Industrial action by an employee is:

  • the performance of work in a manner different from that in which it is customarily performed, or the adoption of a practice in relation to work by an employee, the result of which is a restriction or limitation on or a delay in the performance of the work
  • a ban, limitation or restriction on the performance of work by an employee or on the acceptance of or offering for work by an employee, or
  • a failure or refusal by employees to attend for work or a failure or refusal to perform any work at all by employees who attend for work.[23]

Industrial action by employees is protected industrial action if it is ‘employee claim action’ or ‘employee response action’ for a proposed agreement.[24] Employee claim action is action organised or engaged in for the purpose of supporting or advancing claims in relation to the agreement.[25] Employee response action is action organised or engaged in as a response to industrial action by an employer.[26]

Industrial action may be taken by an employer and most commonly takes the form of a lockout of employees.
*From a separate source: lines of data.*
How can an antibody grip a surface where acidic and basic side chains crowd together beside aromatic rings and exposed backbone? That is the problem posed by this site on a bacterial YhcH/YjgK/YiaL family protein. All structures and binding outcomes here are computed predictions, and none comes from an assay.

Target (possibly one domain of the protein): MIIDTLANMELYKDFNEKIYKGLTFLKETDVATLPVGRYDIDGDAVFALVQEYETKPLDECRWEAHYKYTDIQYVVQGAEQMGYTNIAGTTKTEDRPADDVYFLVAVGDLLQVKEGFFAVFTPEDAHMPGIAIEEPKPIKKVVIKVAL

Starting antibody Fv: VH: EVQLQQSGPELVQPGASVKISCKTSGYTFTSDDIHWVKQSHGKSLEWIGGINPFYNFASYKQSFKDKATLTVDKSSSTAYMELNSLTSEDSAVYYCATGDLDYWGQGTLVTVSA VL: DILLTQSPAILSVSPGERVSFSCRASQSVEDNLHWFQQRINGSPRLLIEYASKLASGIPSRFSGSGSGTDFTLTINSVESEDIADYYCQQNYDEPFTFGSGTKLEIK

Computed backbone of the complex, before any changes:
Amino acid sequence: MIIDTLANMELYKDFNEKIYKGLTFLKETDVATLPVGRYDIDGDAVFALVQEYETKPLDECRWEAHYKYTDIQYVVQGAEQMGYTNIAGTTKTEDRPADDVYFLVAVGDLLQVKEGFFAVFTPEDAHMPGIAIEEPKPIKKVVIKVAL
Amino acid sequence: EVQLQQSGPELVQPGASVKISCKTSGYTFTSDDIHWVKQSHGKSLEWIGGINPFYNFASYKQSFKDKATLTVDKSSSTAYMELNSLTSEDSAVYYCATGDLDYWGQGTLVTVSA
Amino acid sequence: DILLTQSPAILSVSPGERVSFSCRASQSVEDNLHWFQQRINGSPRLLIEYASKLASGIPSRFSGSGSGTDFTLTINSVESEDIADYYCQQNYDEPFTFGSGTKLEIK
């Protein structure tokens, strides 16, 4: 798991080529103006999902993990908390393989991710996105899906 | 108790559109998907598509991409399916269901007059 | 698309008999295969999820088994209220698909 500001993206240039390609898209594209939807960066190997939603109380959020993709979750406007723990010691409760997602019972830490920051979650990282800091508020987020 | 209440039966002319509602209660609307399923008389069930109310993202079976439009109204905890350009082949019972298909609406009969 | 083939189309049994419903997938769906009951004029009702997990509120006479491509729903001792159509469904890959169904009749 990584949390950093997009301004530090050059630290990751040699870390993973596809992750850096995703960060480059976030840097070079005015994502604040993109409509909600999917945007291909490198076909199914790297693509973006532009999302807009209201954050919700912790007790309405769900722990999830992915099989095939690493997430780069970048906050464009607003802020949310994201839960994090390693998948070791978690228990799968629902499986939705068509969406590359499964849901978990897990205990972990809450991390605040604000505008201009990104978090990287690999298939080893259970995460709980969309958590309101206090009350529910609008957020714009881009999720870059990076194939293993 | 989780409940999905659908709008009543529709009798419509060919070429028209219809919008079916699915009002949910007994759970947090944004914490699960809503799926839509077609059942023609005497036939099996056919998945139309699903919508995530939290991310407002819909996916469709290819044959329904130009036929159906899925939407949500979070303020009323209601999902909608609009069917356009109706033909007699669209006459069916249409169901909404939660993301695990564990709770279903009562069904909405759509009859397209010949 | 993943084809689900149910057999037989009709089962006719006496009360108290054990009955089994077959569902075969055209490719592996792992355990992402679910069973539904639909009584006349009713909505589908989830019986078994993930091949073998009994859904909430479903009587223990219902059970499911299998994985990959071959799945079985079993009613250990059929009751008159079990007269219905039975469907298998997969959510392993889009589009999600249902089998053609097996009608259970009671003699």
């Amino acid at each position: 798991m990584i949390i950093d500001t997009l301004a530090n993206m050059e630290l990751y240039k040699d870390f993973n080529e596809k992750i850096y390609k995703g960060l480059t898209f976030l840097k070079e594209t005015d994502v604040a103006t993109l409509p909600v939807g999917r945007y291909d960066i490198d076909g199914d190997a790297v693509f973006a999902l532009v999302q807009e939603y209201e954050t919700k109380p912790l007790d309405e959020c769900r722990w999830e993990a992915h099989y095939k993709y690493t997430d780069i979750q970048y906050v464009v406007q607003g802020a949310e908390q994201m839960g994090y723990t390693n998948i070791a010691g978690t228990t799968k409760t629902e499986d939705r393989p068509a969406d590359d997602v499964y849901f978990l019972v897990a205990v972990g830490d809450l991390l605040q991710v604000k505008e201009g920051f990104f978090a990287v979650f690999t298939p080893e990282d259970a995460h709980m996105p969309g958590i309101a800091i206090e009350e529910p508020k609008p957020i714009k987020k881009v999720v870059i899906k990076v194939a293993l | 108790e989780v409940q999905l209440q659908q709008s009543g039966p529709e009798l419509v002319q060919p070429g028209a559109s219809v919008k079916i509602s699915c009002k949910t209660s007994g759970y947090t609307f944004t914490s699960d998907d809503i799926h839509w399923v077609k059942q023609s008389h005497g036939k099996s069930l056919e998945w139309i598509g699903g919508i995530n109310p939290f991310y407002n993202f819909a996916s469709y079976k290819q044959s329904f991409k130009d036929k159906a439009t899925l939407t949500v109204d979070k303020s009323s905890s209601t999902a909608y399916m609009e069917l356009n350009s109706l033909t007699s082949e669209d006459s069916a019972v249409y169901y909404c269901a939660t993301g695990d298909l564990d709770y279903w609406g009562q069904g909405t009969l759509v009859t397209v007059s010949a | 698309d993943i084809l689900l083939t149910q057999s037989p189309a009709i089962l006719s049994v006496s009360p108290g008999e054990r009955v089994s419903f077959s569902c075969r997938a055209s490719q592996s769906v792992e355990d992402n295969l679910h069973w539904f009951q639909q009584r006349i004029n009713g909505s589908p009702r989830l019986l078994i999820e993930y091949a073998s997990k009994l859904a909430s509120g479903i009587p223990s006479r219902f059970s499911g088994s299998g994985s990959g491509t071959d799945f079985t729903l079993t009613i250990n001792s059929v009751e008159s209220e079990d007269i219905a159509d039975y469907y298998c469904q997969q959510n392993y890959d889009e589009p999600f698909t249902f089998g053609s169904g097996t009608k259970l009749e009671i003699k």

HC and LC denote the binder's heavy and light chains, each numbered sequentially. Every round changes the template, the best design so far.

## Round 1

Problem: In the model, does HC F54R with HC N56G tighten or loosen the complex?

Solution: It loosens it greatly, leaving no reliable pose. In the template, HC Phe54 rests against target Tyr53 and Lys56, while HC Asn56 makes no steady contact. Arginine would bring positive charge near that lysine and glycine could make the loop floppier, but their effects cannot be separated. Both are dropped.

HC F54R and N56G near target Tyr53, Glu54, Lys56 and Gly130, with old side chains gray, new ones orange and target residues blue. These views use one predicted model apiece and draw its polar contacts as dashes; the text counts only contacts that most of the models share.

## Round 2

It is protected if it is ‘employer response action’, being industrial action organised or engaged in as a response to industrial action by a bargaining representative or by the employees.[27]
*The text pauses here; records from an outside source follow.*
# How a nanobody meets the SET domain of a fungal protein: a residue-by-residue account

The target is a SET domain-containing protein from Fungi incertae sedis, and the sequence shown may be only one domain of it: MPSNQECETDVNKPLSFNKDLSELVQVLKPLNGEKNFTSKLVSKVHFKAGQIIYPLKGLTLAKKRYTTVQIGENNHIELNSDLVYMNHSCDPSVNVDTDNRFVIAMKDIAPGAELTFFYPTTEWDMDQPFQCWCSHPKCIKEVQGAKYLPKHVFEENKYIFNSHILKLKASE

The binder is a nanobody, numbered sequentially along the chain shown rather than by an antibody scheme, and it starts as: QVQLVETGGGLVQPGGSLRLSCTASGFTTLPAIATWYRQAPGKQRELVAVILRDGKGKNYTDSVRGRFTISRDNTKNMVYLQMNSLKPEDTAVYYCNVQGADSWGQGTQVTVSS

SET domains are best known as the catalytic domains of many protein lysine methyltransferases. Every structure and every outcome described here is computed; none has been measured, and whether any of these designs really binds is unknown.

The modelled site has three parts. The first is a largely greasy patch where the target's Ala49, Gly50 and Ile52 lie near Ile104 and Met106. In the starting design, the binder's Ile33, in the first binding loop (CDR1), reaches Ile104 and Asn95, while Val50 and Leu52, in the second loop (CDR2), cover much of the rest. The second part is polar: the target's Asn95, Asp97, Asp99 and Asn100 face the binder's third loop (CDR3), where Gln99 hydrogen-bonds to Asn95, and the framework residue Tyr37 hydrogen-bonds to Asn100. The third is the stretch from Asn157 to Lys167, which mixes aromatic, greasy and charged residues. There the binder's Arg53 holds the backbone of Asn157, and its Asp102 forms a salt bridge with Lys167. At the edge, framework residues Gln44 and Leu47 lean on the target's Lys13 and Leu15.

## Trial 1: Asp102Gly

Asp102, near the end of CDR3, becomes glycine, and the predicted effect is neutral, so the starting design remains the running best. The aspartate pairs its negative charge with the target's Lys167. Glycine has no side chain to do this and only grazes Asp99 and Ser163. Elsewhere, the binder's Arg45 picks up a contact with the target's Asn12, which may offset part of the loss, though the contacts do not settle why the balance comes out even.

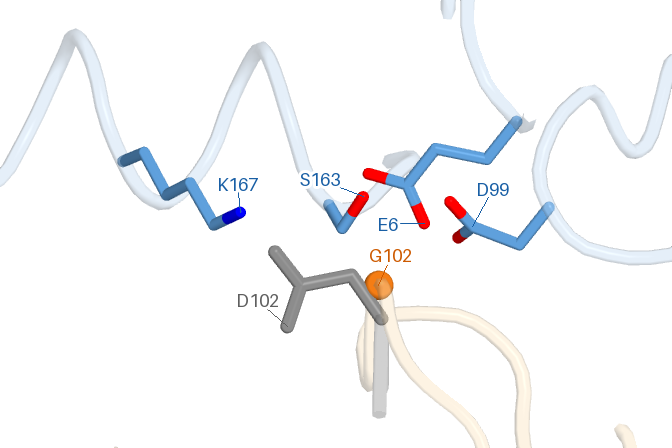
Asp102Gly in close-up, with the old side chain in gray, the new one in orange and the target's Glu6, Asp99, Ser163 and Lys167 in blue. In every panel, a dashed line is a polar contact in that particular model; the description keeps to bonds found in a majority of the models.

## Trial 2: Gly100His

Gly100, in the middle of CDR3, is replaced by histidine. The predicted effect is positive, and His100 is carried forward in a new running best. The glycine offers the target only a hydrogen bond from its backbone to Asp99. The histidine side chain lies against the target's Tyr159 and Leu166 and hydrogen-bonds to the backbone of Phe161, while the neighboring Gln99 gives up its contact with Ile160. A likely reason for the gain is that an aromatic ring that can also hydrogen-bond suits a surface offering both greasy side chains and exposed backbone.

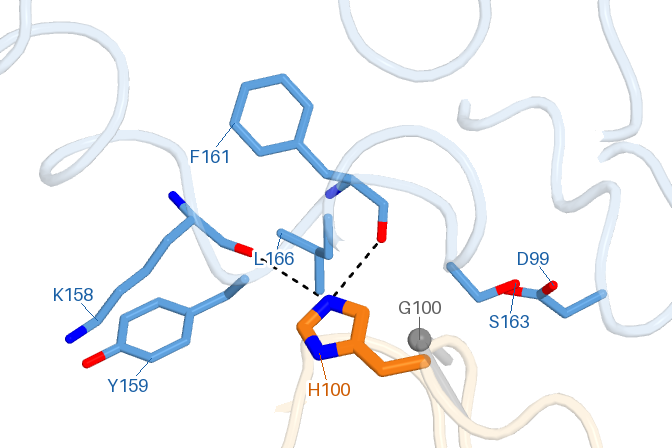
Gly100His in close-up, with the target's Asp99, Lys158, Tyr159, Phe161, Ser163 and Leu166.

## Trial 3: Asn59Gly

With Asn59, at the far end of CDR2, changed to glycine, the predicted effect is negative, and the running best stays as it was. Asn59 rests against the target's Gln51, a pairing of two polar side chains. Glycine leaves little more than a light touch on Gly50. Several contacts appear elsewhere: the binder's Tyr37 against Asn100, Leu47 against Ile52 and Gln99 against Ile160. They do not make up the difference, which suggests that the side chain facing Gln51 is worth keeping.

For industrial action to be protected, the requirements in ss.413 and 414 of the Fair Work Act must be satisfied. Industrial action by employees must be authorised by a protected action ballot of employees in accordance with the requirement of Part 3‒3 Division 8 of the Fair Work Act.

The wearing of union campaign clothing may constitute industrial action, depending on the circumstances. If an employee is only prepared to perform work if they are wearing a particular item of clothing then they are placing a limitation or restriction on the performance of work or on the acceptance or offering of work and therefore engaging in industrial action.[28]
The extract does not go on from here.